====== SUPPLIED MATERIAL ======

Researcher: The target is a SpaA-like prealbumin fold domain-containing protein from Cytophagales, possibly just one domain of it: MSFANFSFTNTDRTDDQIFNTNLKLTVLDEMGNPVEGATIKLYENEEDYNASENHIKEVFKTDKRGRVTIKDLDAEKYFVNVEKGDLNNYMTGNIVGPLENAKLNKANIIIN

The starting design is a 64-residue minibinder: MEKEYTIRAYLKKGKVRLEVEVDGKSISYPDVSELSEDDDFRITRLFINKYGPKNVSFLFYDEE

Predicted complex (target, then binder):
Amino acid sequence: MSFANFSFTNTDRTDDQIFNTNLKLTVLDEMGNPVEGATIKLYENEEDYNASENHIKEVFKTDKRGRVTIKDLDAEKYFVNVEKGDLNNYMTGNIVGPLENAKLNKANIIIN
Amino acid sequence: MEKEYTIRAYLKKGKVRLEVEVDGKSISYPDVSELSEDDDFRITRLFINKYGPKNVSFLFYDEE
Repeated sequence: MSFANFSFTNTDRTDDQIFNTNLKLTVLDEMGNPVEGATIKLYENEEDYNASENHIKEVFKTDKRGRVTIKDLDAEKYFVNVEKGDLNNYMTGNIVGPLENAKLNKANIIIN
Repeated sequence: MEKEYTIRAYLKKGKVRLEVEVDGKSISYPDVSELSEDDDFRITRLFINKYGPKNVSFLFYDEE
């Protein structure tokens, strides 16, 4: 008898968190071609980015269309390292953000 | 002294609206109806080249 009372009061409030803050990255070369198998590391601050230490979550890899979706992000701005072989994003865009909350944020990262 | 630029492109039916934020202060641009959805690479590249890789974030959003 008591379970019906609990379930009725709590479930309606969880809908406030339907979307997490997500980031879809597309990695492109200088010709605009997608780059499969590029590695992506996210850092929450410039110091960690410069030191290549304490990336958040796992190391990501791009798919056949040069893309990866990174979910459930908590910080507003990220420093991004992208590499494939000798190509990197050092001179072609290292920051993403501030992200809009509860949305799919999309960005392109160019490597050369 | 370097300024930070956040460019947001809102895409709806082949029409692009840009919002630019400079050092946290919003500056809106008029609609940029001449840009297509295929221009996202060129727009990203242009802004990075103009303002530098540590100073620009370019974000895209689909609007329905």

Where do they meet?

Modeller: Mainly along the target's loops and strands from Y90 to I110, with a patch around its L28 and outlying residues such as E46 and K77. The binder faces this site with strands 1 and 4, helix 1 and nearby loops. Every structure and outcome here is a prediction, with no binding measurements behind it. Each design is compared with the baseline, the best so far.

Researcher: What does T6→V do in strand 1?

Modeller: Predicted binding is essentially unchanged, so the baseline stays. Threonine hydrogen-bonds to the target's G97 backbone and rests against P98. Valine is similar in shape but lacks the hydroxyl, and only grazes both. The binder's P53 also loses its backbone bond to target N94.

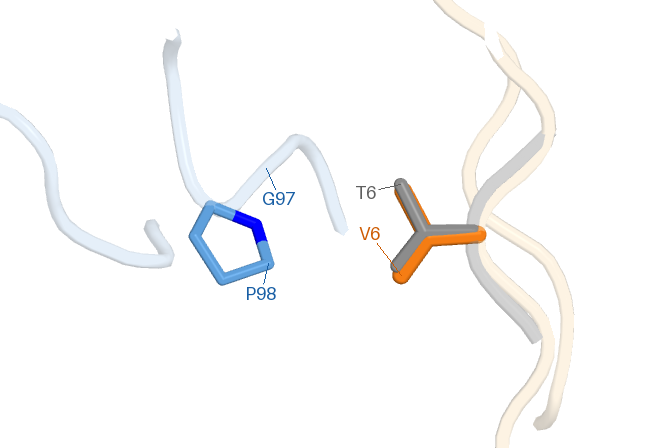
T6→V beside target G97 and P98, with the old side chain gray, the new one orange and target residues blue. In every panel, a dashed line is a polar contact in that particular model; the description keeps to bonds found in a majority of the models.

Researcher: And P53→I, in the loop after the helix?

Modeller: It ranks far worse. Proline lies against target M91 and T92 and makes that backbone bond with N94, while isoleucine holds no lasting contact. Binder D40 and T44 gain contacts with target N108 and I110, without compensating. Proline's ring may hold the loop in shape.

======

GOAL OF THE EXERCISE:
An exact copy of the lines above, from the one containing "Modeller: Mainly along" down to the one containing "Modeller: Predicted binding" and including both, is the whole answer; retype it and nothing else.

EXPECTED OUTPUT:
Modeller: Mainly along the target's loops and strands from Y90 to I110, with a patch around its L28 and outlying residues such as E46 and K77. The binder faces this site with strands 1 and 4, helix 1 and nearby loops. Every structure and outcome here is a prediction, with no binding measurements behind it. Each design is compared with the baseline, the best so far.

Researcher: What does T6→V do in strand 1?

Modeller: Predicted binding is essentially unchanged, so the baseline stays. Threonine hydrogen-bonds to the target's G97 backbone and rests against P98. Valine is similar in shape but lacks the hydroxyl, and only grazes both. The binder's P53 also loses its backbone bond to target N94.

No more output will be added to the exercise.